Work to be completed: Work out the number of lines that hold "here" in the listing, and give that number with no other text.

Material to process:

####################

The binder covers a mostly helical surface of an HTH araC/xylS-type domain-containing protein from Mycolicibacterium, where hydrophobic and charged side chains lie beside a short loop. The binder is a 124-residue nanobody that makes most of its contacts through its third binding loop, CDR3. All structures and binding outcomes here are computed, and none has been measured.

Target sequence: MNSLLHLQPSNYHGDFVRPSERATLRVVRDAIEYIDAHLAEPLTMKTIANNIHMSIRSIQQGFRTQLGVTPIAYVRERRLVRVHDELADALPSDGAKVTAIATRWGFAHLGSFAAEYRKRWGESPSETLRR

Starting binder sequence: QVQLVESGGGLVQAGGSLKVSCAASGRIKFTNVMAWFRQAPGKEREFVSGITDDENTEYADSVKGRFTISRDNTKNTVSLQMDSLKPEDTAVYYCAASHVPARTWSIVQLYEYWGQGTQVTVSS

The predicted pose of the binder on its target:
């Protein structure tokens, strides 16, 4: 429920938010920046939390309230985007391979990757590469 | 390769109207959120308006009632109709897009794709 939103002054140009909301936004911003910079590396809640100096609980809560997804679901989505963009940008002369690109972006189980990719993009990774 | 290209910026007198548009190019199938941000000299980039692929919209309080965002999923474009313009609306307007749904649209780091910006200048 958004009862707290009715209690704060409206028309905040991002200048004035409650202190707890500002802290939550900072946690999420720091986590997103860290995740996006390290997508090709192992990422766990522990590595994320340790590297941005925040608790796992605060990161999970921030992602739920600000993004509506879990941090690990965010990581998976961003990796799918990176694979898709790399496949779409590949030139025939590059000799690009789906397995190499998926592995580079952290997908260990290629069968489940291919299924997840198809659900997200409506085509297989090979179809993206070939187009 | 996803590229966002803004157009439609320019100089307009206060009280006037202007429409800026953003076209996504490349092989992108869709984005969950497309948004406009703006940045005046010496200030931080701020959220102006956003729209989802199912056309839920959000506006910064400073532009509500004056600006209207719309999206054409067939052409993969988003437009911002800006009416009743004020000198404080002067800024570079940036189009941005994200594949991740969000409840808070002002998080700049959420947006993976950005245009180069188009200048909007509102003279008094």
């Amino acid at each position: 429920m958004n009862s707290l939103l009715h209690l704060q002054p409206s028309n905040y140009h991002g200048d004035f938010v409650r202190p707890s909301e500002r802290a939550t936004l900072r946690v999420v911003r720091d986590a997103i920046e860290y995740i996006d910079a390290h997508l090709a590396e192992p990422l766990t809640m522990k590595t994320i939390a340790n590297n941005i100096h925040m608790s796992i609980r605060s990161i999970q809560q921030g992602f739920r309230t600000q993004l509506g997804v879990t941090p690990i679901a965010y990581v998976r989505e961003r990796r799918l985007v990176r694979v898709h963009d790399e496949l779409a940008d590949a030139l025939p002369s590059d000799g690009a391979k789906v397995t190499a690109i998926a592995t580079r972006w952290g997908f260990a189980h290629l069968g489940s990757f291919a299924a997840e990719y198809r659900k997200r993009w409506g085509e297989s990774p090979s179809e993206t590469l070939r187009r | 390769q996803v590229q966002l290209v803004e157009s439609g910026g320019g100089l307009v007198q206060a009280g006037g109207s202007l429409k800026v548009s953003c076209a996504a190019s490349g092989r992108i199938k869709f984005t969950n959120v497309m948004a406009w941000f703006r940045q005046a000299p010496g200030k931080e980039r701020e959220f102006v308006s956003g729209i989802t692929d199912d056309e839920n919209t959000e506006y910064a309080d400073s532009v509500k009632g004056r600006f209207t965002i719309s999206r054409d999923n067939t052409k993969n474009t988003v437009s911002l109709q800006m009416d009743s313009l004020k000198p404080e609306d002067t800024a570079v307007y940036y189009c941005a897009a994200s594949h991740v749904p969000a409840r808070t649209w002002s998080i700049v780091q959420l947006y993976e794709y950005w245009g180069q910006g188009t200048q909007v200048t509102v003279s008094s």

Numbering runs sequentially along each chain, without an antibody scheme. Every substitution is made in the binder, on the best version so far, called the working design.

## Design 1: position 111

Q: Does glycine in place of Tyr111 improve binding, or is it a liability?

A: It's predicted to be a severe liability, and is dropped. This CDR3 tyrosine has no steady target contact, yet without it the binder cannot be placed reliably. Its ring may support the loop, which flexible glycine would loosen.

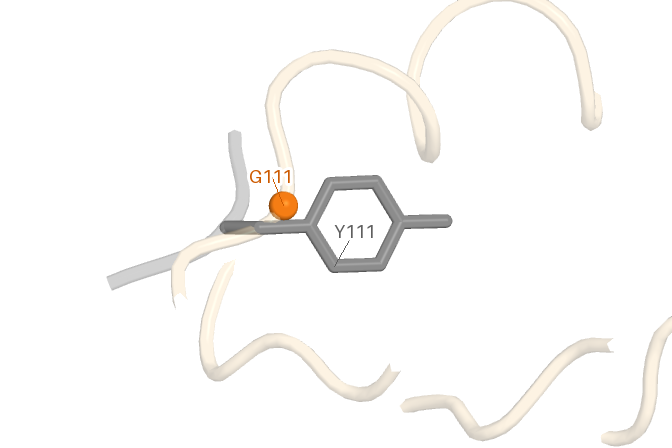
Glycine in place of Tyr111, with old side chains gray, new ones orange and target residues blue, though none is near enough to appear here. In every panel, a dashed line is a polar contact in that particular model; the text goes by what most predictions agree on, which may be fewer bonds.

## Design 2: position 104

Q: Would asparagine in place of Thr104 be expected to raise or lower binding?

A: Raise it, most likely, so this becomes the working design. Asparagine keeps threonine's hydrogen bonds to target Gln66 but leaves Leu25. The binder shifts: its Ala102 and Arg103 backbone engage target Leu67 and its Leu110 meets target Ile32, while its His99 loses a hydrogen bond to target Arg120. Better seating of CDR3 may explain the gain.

####################

Your response: 2